> **ACTIVITY**
Every line below from the one containing "Colleague: That is" through the one containing "Colleague: It is predicted to be advantageous" must be transcribed exactly. Omit all lines outside that stretch.

____

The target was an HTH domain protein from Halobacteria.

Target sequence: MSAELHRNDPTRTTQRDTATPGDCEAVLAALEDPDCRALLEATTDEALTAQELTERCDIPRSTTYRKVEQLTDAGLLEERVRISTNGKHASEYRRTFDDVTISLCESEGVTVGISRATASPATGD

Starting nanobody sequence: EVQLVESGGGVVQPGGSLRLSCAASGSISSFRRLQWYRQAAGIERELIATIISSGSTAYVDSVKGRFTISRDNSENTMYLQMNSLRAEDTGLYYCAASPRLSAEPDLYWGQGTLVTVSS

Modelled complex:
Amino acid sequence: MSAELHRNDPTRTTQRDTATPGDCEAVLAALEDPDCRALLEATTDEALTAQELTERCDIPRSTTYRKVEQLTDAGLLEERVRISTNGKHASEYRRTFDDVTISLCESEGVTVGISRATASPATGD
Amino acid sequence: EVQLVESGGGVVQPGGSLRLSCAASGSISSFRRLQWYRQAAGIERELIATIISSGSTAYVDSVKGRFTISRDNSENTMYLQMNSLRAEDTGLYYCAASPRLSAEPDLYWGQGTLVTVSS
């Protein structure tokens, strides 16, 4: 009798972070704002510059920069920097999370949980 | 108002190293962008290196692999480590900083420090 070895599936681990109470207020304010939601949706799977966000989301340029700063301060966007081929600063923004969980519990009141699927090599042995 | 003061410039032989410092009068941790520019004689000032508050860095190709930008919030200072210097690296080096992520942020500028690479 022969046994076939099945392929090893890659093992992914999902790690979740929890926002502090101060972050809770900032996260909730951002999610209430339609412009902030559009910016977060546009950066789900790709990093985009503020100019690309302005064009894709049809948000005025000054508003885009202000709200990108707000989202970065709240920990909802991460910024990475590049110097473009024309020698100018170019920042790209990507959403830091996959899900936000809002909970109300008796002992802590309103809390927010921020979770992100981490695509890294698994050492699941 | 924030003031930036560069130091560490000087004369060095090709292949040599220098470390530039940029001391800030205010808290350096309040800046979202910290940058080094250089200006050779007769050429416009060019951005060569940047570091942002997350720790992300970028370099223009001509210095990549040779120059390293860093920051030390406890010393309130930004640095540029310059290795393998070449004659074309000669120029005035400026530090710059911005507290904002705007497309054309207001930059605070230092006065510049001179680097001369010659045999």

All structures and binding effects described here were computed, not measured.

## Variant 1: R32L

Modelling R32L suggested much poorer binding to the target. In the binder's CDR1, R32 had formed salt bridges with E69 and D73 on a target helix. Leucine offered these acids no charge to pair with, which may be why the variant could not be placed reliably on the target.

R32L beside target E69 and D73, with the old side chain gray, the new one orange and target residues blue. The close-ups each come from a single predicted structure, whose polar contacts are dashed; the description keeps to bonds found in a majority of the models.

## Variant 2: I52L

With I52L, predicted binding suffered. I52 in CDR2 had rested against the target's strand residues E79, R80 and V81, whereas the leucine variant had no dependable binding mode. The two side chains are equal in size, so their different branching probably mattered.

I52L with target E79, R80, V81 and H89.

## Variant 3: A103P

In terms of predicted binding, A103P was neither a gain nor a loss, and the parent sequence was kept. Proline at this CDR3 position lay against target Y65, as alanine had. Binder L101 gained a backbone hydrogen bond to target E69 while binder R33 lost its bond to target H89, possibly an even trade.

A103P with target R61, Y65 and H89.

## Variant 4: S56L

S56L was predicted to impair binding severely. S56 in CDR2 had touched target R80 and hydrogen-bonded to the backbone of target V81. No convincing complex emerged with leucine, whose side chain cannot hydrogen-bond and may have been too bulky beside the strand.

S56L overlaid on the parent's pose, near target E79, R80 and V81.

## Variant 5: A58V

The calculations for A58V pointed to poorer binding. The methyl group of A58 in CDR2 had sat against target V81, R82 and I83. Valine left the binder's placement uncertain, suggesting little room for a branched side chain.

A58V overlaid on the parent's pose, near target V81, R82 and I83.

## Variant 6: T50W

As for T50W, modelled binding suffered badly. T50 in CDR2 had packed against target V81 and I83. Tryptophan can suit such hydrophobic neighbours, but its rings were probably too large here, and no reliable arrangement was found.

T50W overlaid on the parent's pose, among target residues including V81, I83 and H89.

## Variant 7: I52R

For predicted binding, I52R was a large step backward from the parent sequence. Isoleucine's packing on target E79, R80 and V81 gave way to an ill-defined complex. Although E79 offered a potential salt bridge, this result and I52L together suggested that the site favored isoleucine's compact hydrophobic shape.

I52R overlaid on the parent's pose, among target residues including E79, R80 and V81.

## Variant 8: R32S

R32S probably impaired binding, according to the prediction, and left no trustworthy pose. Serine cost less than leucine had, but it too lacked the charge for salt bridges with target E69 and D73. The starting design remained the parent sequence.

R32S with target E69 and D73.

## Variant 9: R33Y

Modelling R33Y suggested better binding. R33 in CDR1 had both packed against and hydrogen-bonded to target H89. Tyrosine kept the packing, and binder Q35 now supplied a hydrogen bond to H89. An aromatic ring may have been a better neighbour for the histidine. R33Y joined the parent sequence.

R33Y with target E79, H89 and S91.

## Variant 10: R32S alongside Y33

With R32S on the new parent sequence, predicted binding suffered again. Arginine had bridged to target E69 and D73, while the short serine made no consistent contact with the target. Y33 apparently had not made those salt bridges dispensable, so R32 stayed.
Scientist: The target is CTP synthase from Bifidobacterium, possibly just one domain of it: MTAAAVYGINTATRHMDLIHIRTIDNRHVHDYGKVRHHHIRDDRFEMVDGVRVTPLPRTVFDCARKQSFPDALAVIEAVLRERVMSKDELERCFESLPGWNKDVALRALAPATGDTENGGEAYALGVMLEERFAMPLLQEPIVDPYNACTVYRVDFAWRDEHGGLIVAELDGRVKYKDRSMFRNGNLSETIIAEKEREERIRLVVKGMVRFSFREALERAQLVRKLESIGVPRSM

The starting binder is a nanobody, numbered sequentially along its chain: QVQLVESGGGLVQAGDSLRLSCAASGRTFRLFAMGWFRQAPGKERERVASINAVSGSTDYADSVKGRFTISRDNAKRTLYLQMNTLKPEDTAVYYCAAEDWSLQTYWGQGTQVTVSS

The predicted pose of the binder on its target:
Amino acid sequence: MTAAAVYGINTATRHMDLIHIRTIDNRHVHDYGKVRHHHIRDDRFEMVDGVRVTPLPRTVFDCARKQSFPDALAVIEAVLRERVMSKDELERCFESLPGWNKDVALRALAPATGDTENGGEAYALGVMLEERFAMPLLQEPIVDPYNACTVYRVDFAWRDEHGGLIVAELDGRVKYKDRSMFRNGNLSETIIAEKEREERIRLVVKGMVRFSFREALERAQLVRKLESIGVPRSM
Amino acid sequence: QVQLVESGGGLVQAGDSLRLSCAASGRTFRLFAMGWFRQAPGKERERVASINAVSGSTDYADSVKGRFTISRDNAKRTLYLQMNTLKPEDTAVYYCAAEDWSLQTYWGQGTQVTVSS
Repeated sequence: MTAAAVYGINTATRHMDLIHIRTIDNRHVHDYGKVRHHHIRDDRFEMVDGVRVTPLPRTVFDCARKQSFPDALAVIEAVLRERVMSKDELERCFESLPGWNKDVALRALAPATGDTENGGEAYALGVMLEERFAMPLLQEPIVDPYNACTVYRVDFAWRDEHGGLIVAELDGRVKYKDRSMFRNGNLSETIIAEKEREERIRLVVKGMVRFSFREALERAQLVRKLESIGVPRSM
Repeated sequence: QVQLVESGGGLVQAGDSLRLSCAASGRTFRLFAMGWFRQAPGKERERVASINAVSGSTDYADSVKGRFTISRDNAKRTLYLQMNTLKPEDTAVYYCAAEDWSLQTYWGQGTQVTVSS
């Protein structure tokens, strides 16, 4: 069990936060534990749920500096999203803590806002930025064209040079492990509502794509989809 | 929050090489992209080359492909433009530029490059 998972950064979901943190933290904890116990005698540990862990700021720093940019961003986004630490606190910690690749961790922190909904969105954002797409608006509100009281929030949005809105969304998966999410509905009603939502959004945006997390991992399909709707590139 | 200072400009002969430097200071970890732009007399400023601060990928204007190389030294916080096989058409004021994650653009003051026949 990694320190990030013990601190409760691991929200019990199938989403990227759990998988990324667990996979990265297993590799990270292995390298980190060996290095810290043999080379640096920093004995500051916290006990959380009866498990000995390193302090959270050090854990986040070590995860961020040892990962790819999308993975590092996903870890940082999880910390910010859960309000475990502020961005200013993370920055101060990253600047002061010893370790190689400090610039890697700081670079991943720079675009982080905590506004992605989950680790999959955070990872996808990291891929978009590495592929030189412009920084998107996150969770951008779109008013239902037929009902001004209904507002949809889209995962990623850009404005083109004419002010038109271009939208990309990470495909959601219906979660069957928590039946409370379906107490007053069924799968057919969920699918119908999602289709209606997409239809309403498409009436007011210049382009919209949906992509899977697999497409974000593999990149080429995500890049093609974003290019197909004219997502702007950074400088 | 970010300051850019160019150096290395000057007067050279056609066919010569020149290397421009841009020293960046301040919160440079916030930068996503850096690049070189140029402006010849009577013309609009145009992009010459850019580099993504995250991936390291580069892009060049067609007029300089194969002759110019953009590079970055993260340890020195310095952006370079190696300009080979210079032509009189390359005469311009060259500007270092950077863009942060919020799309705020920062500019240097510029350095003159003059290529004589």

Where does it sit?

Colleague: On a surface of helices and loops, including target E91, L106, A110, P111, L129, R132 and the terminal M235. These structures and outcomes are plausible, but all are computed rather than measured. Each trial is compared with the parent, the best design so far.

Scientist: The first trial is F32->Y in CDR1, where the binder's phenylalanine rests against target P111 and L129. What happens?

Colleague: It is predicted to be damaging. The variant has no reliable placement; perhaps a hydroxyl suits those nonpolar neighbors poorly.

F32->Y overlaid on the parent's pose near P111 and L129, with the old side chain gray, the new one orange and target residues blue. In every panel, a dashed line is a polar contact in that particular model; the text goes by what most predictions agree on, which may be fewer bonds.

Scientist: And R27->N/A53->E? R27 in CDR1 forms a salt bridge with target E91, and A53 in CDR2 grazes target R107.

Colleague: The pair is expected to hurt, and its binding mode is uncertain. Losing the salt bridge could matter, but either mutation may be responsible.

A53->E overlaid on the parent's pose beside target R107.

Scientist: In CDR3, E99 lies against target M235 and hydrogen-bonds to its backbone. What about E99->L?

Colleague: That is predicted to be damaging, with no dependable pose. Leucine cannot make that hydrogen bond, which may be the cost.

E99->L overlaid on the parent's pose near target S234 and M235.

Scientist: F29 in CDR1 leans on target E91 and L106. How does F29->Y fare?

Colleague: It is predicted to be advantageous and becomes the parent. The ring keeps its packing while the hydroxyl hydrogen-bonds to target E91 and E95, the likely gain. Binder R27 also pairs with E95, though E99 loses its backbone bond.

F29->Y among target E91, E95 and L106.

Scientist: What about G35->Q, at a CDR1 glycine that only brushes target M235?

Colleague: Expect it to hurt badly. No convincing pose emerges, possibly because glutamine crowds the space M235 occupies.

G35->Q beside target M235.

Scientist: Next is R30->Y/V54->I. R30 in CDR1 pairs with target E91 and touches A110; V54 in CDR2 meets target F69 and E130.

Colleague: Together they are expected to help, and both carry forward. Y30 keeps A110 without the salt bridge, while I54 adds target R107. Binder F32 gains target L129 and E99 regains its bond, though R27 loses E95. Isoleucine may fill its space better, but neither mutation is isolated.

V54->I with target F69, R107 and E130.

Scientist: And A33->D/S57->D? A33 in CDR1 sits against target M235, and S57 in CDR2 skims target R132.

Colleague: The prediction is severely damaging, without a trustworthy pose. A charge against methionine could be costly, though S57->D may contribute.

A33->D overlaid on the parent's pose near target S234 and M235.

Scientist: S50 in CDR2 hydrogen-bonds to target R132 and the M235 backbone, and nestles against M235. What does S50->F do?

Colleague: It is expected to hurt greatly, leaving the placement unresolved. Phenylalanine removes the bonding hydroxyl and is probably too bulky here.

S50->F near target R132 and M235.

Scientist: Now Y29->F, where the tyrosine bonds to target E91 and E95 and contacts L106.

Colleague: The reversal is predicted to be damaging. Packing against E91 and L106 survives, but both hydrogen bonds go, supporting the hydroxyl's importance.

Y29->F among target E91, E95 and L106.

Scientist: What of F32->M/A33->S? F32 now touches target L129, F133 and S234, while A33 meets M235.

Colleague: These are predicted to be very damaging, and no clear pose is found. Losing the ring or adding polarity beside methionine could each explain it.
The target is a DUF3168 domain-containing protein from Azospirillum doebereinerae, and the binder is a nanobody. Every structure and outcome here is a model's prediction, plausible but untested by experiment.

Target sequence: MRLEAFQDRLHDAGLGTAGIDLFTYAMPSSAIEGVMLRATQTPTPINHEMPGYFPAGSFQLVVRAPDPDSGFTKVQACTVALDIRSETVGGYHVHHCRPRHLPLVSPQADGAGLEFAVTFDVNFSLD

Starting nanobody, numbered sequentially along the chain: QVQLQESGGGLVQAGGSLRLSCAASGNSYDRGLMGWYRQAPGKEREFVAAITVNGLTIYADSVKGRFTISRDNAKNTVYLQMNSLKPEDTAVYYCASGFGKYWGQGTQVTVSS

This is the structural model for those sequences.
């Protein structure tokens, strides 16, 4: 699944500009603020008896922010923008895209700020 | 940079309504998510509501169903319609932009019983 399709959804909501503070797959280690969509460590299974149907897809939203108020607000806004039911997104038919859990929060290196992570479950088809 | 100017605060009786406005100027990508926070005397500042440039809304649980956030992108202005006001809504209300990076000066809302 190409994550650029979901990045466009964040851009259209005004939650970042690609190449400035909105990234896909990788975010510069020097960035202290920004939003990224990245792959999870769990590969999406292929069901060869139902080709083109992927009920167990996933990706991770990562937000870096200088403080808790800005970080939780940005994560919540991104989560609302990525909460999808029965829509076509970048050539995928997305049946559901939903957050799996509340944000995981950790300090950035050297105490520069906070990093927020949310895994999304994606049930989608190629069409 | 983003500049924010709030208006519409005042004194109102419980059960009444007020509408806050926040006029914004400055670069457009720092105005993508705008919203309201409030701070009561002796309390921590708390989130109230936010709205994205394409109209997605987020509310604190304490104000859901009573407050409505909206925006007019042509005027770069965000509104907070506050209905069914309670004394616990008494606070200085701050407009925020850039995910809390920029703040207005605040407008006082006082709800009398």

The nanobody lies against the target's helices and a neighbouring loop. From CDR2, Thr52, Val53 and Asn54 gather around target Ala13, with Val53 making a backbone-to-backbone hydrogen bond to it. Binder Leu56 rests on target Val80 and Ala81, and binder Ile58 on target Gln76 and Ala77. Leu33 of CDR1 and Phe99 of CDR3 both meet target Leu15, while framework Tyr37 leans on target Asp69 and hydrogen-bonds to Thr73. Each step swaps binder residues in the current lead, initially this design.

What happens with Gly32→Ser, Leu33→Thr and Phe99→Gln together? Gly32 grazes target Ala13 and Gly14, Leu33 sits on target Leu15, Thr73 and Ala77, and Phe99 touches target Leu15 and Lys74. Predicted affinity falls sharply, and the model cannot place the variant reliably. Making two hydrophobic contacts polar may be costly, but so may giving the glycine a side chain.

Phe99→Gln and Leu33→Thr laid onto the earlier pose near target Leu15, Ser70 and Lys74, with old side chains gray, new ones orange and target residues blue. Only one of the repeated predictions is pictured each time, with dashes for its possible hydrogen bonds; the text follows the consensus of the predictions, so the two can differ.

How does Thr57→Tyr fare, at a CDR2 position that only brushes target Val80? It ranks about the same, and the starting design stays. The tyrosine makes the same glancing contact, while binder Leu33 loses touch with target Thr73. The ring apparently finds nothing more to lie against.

____

> **RESPONSE AREA**
Colleague: That is predicted to be damaging, with no dependable pose. Leucine cannot make that hydrogen bond, which may be the cost.

E99->L overlaid on the parent's pose near target S234 and M235.

Scientist: F29 in CDR1 leans on target E91 and L106. How does F29->Y fare?

Colleague: It is predicted to be advantageous and becomes the parent. The ring keeps its packing while the hydroxyl hydrogen-bonds to target E91 and E95, the likely gain. Binder R27 also pairs with E95, though E99 loses its backbone bond.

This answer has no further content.